From: "David Gillett" <gillettdavid () fhda edu>
Date: Tue, 29 Jul 2003 18:00:06 -0700

  The *effect* of the default route is to match any networks
for which you do not have any other route, but it does this
by matching ALL destinations.  It only fails to match networks
you have another route because it does not get checked for a 
match until all other routes have been considered.
  Routing decisions are made by examining one possibility at 
a time; once a match has been found, the rest of the routes
need not be examined.  So the presence of multiple candidate 
matches doesn't interfere with the process at all.

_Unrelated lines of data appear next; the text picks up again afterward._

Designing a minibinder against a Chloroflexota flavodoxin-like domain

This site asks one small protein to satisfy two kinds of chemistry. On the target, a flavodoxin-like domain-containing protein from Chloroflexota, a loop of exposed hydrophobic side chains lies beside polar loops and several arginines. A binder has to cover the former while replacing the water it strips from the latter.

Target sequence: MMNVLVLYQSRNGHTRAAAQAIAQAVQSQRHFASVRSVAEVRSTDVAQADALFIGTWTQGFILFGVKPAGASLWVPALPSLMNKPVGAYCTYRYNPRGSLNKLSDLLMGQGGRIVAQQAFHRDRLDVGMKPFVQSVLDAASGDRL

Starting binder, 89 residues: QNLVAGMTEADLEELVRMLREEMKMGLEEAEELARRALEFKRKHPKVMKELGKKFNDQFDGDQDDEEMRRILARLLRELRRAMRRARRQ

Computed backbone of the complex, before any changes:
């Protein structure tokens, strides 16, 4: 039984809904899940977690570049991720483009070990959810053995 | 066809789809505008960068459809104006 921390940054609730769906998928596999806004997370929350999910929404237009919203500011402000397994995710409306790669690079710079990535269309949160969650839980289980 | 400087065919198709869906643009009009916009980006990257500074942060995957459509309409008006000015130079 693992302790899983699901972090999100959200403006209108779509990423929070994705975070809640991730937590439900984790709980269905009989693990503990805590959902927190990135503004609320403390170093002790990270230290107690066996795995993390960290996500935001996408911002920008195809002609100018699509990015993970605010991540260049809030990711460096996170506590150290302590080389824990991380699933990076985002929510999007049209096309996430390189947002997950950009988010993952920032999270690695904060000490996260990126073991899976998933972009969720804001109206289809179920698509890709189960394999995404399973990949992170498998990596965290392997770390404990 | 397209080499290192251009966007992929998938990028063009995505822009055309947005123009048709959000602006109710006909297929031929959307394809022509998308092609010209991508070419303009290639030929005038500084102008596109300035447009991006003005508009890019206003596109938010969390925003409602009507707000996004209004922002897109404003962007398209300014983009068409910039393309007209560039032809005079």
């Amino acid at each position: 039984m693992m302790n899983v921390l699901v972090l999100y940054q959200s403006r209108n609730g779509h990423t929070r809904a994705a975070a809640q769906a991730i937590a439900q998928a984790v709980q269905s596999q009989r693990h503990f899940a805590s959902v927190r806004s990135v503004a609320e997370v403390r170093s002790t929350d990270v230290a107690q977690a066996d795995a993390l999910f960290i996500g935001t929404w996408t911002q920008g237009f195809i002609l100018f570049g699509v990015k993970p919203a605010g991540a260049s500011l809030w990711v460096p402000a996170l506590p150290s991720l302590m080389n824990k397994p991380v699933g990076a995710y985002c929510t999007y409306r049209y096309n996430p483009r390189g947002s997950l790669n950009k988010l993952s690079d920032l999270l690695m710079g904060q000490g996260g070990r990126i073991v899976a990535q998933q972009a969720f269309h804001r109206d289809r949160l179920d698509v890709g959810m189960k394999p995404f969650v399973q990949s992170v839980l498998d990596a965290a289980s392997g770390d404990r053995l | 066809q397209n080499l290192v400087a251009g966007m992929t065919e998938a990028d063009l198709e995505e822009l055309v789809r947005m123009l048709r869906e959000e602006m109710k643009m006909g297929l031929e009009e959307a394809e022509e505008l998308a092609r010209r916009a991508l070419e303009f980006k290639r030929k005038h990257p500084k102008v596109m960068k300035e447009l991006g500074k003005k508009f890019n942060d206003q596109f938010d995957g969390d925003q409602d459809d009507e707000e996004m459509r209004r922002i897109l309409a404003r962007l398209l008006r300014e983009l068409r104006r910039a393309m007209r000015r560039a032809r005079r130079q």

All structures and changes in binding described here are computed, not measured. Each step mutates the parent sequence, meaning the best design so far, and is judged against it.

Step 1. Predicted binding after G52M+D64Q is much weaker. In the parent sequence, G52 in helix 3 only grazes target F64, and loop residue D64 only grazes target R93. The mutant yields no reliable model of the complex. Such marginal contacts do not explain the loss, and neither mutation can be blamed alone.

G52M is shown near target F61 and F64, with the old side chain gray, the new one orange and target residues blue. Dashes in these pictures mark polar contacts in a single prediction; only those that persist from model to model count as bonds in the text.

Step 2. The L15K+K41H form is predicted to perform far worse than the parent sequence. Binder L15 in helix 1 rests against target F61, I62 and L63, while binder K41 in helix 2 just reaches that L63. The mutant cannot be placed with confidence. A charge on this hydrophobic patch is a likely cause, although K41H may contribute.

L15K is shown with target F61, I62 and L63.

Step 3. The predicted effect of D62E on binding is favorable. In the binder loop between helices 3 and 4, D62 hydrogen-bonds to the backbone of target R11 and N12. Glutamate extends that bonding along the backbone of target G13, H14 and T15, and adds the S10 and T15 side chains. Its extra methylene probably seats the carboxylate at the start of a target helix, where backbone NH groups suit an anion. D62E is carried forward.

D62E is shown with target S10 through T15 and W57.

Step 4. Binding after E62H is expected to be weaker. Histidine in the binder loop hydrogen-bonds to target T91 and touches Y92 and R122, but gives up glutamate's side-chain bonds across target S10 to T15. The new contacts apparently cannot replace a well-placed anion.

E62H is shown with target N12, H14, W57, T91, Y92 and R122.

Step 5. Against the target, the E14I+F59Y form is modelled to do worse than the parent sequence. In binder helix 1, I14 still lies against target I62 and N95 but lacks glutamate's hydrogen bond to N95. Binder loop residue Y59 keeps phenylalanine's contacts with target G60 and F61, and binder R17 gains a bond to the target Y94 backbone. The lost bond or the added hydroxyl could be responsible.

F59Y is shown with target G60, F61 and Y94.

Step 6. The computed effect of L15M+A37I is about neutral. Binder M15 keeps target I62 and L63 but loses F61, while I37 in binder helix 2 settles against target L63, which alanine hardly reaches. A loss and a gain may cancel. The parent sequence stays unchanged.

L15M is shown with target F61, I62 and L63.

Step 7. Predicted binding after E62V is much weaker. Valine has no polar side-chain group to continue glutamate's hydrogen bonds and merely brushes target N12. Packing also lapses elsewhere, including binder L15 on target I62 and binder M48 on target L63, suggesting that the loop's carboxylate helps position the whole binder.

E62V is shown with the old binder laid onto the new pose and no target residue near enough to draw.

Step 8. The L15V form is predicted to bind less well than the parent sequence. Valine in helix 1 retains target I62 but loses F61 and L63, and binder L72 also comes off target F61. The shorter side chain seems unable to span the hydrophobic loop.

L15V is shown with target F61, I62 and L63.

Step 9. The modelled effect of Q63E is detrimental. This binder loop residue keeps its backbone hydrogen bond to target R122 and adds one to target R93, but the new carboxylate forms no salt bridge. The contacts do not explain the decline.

  Someone else has indicated that some implementations may 
complain about multiple routes to a specific (non-default)
destination network UNLESS they have different weights, but
(a) you weren't that specific, and (b) this simply ensures
that the route table entries always get *ordered* the same 
way.  (In fact, some dynamic route-selection algorithms act 
by modifying the weights of redundant routes to reflect load
distribution -- and that *requires* two or more routes to
exactly the same network.  OSPF, I believe, allows four.)

  The example of the default route is only the most common
counter-example which contradicts your assertion.  You most
certainly CAN have multiple routes "pointing towards the
same network".

David Gillett


-----Original Message-----
From: Ansgar Wiechers [mailto:bugtraq () planetcobalt net]
Sent: July 29, 2003 12:33
To: security-basics () securityfocus com
Subject: Re: 2 NIC's on same network, possible?


David,

On 2003-07-29 David Gillett wrote:
Correct. Your machine can't have two routes pointing 
towards the same
network.

If you have a default route, you HAVE two routes pointing towards
every network for which you have an explicit route.  This cannot be
a correct statement without some further qualifiers!

The default route is a fallback which applies to every address/network
you do *not* have an explicit route for. I do not see how this would
qualify as "two routes towards the same network".